About this task => Take the lines below from the one with "Modeller: The score" through the one with "I56V with the target's Leu33 and Tyr100." and retype them exactly. Include nothing else, and no pictures.

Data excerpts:
☆ ☆ ☆ ☆

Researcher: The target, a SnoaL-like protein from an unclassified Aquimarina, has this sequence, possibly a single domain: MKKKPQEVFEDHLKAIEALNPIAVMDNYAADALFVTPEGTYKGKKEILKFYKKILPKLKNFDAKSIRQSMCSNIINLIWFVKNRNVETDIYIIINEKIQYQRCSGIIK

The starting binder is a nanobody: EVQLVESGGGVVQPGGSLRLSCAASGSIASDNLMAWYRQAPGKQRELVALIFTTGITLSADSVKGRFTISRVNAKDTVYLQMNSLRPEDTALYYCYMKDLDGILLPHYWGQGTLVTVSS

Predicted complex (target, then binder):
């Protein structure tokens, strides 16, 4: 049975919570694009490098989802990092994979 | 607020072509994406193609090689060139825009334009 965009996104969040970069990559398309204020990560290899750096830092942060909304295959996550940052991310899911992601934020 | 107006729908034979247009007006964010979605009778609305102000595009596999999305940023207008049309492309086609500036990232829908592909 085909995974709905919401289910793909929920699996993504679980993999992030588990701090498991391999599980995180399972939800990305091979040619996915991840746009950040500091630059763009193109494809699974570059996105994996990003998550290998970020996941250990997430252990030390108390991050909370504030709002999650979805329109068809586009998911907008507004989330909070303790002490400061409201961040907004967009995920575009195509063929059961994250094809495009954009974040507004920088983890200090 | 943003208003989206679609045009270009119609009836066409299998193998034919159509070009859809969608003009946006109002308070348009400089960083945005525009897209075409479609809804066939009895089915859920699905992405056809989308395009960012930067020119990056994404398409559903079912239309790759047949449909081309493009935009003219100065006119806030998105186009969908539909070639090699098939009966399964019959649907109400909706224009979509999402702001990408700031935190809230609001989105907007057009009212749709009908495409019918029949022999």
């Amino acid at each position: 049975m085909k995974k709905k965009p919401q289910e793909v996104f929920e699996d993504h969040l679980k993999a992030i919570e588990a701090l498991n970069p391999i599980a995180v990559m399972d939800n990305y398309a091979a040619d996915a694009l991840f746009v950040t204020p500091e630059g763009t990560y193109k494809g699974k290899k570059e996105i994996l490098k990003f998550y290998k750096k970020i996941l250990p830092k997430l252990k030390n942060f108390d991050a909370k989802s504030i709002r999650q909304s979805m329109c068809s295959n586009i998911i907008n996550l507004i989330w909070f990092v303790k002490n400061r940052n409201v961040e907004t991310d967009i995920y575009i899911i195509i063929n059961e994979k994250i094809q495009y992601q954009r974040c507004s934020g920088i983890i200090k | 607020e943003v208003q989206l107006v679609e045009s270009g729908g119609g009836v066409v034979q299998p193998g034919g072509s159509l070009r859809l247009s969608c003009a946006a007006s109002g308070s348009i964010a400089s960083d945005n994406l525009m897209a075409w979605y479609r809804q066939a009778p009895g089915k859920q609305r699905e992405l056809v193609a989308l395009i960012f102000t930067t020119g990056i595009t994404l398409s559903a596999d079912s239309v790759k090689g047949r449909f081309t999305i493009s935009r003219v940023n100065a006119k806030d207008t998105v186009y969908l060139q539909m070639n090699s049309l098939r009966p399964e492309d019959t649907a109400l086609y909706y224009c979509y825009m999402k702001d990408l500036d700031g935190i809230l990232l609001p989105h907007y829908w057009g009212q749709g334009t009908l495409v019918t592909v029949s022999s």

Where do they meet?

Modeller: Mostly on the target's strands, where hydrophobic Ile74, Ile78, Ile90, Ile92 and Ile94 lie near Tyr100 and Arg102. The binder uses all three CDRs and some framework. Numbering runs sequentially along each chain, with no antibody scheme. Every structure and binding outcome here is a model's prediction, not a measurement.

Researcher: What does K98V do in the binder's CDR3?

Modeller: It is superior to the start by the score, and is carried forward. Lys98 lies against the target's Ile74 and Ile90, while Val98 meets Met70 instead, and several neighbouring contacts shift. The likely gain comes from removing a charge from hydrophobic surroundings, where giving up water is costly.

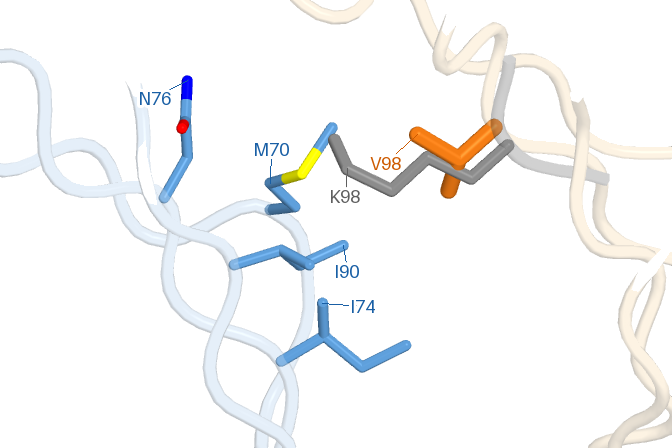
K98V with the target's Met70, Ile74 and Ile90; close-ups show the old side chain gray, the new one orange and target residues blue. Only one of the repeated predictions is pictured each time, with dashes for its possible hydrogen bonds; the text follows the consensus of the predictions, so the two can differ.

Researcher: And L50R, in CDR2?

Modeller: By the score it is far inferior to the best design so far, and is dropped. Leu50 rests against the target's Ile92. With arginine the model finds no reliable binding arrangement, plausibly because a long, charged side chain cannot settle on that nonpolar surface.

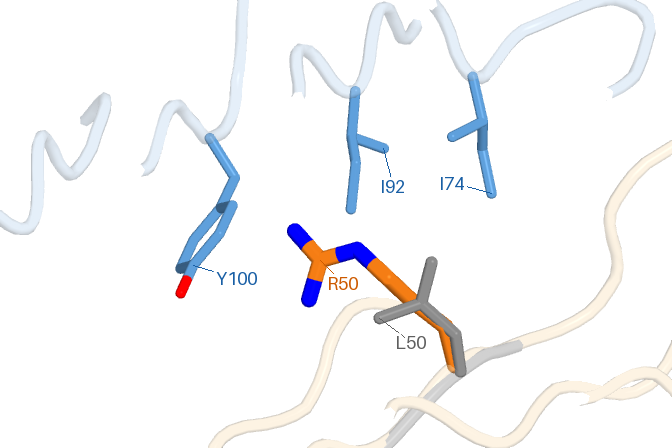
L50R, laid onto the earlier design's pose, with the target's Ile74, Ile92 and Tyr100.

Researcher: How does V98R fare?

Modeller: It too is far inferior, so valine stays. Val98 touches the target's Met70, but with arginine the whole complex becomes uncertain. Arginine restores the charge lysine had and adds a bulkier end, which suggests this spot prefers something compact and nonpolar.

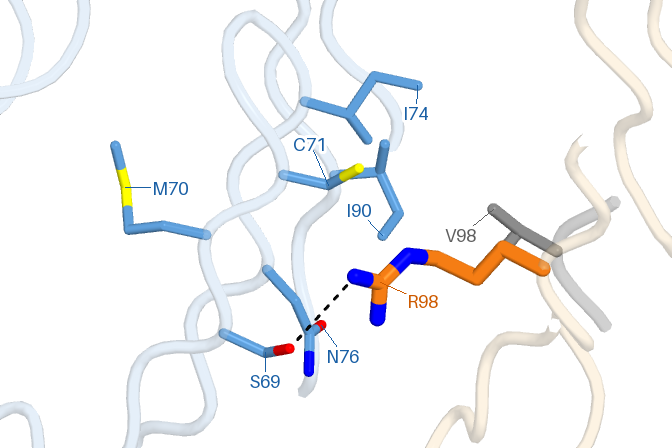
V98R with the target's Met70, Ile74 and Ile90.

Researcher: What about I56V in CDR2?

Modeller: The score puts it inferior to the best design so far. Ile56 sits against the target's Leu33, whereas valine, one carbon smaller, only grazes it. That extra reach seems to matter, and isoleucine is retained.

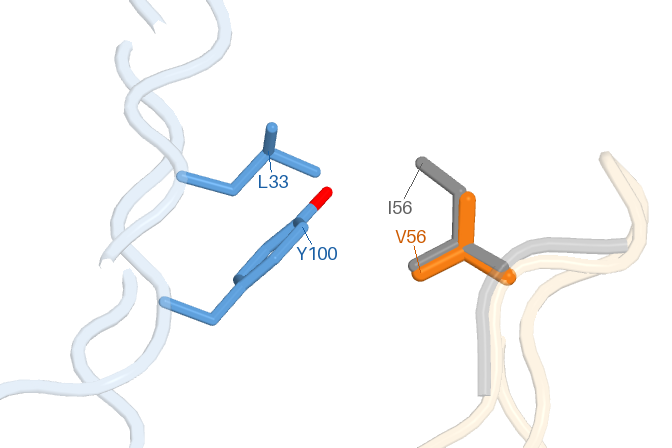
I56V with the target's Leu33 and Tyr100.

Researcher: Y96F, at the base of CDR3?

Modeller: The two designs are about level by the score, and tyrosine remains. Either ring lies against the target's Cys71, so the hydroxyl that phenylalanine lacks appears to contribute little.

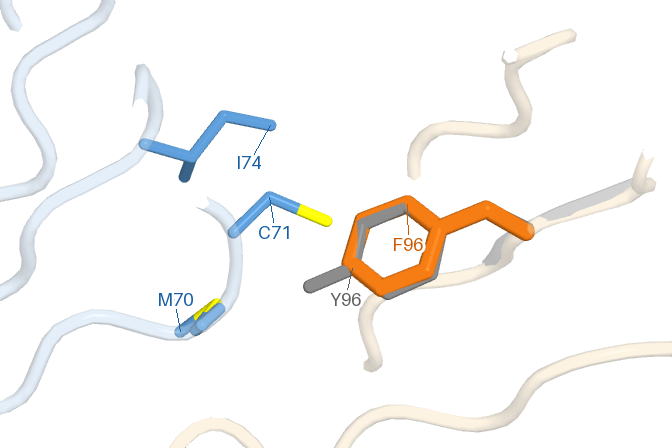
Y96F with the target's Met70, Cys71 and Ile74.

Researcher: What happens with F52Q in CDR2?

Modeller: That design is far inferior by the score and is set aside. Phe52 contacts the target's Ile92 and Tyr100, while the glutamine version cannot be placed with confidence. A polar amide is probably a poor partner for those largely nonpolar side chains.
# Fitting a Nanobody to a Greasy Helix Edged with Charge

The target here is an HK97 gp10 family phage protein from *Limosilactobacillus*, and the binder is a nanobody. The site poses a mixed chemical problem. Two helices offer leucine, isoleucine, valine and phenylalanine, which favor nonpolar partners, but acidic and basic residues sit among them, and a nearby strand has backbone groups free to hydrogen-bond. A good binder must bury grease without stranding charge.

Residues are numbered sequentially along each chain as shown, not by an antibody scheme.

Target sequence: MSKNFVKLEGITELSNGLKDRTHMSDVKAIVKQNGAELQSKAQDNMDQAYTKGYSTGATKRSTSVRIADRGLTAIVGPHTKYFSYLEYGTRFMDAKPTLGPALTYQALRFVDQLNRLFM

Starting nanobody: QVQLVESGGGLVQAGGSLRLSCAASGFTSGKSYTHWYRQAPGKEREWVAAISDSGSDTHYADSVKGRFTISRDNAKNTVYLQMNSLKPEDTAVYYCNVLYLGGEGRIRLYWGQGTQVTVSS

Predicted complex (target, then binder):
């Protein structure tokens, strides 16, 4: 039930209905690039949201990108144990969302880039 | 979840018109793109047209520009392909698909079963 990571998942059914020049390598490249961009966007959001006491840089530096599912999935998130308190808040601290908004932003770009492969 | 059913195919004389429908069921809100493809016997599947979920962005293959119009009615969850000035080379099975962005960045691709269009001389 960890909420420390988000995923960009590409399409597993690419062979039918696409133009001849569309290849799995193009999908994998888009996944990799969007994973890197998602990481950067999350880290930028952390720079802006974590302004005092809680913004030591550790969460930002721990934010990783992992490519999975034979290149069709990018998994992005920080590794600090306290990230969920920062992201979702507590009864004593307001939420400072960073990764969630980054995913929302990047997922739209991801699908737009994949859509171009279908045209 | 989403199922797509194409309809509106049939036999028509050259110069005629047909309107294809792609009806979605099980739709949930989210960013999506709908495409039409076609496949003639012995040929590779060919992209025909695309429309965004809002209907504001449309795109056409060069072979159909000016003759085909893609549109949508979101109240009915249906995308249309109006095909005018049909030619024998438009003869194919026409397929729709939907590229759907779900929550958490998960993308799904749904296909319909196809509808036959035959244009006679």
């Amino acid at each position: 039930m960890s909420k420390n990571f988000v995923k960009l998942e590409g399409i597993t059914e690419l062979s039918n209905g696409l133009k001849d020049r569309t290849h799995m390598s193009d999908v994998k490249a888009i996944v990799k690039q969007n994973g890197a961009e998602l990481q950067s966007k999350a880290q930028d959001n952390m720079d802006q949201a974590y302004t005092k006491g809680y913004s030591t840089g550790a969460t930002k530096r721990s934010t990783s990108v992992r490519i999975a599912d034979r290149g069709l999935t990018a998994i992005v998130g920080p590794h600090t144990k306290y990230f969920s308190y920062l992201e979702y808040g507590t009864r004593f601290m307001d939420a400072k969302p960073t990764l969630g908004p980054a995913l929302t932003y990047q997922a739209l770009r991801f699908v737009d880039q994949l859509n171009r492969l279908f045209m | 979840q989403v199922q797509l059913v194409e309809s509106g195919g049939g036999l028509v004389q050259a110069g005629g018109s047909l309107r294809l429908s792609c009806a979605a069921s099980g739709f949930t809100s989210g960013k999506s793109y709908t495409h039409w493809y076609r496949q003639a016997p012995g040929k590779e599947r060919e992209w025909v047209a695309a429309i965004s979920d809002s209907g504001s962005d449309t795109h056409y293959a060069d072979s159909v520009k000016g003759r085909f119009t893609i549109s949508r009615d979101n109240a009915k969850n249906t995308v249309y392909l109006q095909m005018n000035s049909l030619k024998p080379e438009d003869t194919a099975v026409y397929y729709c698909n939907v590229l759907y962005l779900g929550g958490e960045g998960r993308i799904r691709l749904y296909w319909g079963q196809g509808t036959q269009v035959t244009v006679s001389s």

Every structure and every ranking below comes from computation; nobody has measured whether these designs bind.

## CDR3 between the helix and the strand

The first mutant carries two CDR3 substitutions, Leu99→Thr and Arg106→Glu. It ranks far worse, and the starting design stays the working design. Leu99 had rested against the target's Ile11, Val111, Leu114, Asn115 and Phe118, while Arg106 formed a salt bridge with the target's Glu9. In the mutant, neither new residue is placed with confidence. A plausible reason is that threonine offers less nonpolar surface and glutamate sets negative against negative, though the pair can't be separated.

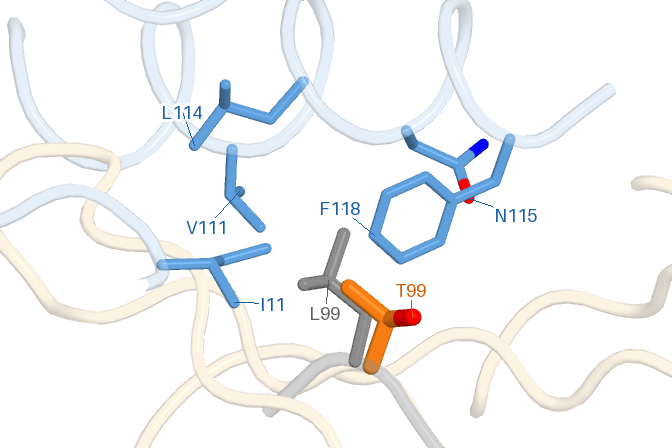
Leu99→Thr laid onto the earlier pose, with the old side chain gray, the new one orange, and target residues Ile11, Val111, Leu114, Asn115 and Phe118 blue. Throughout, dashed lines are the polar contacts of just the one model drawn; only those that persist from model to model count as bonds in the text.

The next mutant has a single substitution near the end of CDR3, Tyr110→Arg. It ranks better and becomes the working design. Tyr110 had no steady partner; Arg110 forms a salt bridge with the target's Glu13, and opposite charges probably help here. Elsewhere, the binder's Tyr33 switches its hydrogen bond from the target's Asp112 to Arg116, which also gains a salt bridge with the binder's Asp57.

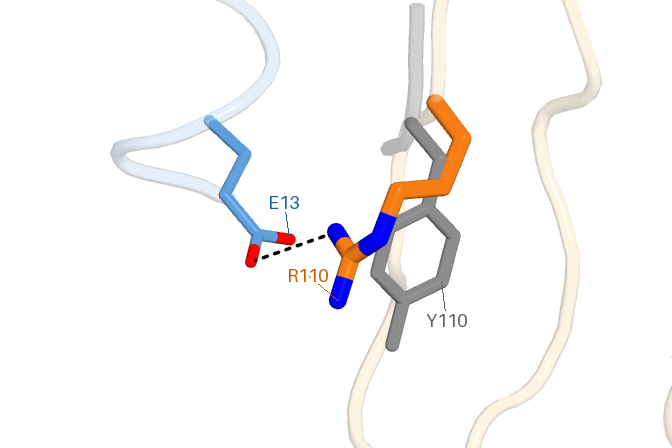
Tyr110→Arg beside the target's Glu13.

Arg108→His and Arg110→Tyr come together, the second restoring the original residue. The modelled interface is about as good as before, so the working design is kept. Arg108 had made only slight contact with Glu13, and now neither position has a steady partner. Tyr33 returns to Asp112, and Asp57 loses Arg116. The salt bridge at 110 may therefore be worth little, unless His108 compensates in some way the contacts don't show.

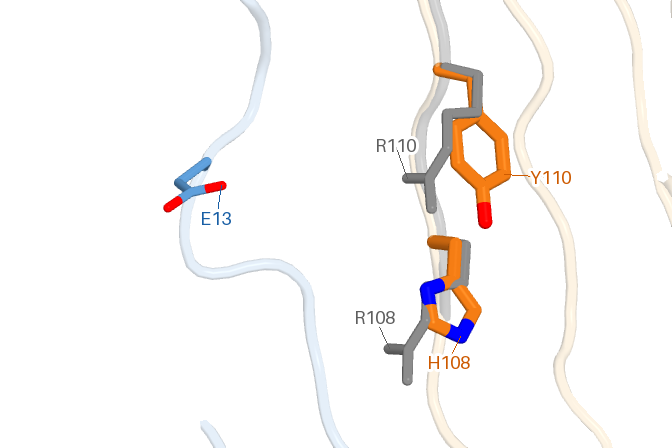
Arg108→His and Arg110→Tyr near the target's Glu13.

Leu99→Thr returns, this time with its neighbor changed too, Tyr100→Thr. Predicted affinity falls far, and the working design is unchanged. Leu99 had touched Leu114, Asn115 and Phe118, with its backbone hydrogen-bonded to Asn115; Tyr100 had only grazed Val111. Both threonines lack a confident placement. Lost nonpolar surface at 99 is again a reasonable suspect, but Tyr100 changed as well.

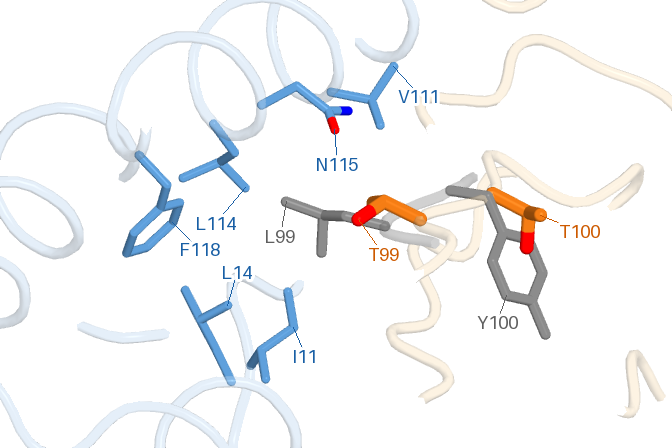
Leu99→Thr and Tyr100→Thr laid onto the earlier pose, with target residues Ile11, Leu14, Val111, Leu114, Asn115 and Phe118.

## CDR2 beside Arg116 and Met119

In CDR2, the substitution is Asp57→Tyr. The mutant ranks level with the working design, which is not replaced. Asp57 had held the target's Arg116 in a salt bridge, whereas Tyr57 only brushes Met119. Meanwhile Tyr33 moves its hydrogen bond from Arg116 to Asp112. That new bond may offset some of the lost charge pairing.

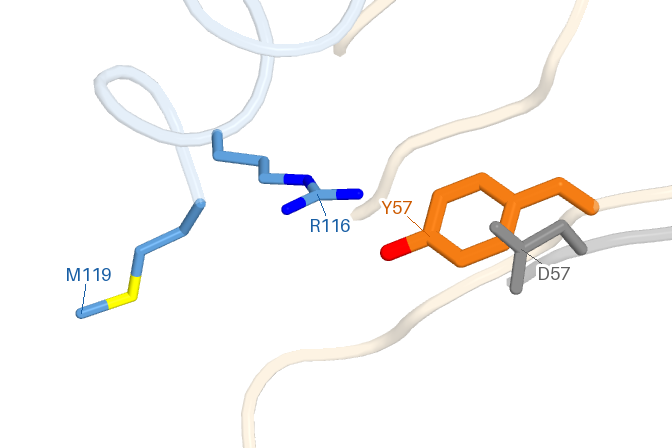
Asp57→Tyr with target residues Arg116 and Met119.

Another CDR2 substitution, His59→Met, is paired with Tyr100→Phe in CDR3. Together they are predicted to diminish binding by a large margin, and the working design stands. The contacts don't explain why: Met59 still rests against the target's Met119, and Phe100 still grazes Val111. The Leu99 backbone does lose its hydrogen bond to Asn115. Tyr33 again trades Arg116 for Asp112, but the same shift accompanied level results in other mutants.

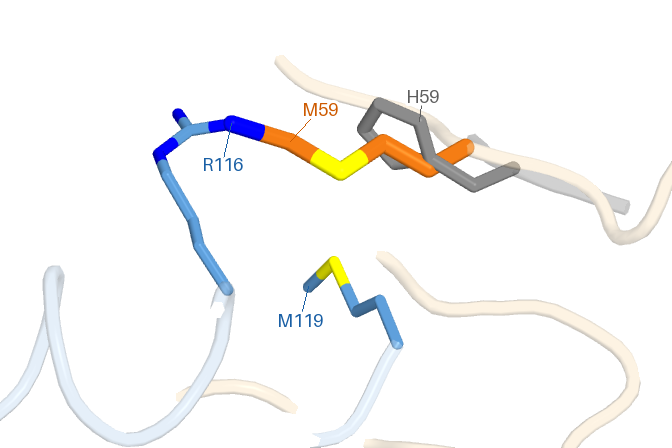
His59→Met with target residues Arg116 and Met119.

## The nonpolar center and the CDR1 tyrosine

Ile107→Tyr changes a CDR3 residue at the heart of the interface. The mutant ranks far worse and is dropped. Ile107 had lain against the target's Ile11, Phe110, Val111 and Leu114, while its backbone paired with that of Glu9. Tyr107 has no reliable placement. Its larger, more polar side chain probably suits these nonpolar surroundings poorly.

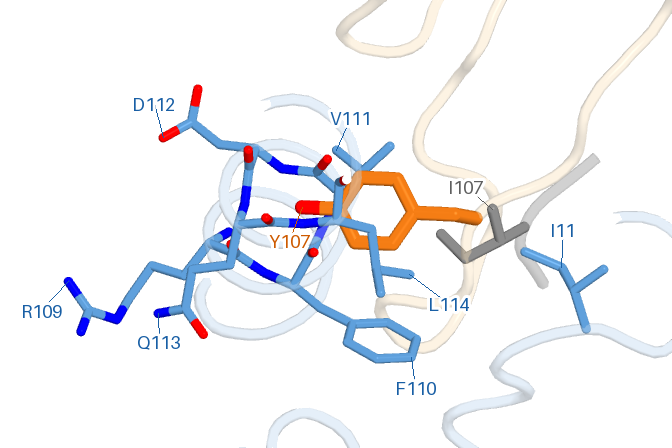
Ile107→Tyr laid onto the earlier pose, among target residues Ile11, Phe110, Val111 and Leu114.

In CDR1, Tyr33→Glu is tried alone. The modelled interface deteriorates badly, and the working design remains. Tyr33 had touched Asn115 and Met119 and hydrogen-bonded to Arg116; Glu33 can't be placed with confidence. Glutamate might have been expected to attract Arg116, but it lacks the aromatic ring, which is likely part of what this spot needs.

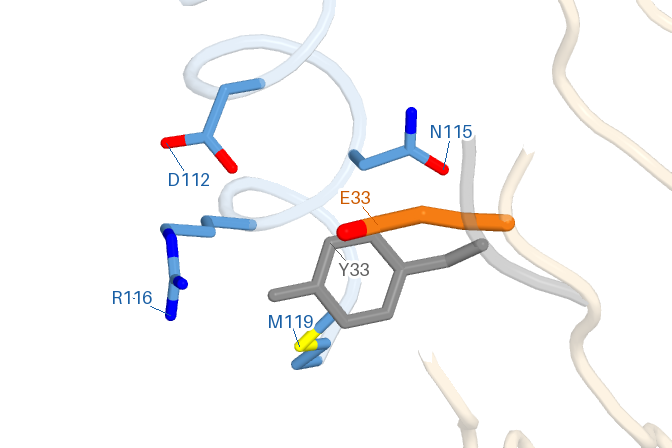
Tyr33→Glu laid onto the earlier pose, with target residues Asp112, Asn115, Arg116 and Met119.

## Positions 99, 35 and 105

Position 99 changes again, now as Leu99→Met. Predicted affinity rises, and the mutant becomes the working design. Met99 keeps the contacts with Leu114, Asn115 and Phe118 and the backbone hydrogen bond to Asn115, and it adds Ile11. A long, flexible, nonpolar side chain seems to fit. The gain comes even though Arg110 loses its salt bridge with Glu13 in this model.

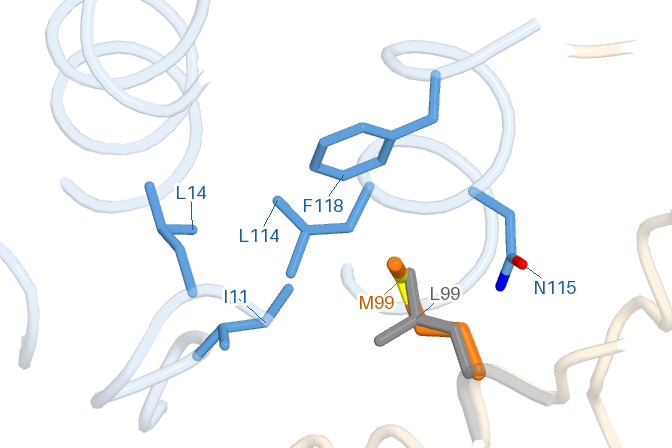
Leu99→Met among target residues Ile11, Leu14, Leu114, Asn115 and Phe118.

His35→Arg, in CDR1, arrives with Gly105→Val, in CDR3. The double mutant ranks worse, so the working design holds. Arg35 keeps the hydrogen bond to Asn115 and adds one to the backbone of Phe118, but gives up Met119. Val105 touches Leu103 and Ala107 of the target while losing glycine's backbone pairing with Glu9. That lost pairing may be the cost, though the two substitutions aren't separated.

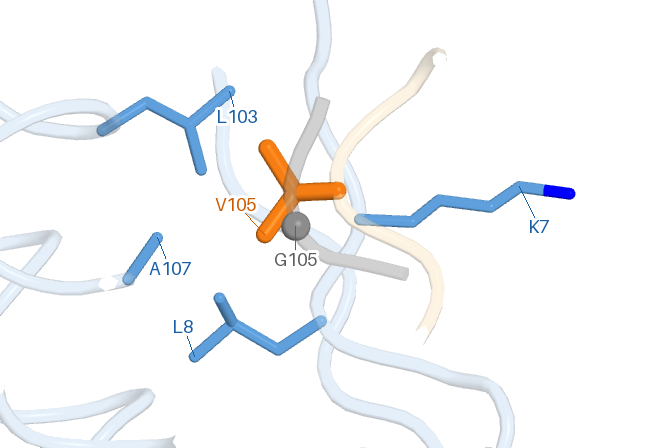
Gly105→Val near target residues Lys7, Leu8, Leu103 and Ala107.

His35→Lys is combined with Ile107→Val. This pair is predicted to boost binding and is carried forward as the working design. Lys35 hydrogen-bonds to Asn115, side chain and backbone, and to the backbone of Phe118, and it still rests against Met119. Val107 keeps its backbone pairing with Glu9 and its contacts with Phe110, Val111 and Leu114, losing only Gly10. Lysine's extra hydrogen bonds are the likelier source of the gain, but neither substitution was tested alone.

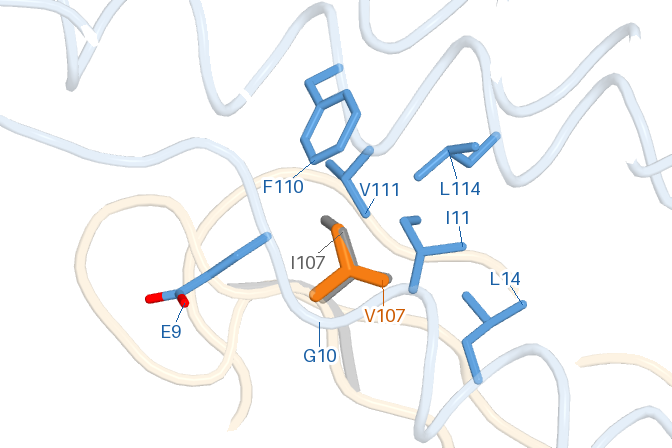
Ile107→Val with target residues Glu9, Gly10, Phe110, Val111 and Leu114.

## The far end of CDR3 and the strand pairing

☆ ☆ ☆ ☆

Answer for the task =>
Modeller: The score puts it inferior to the best design so far. Ile56 sits against the target's Leu33, whereas valine, one carbon smaller, only grazes it. That extra reach seems to matter, and isoleucine is retained.

I56V with the target's Leu33 and Tyr100.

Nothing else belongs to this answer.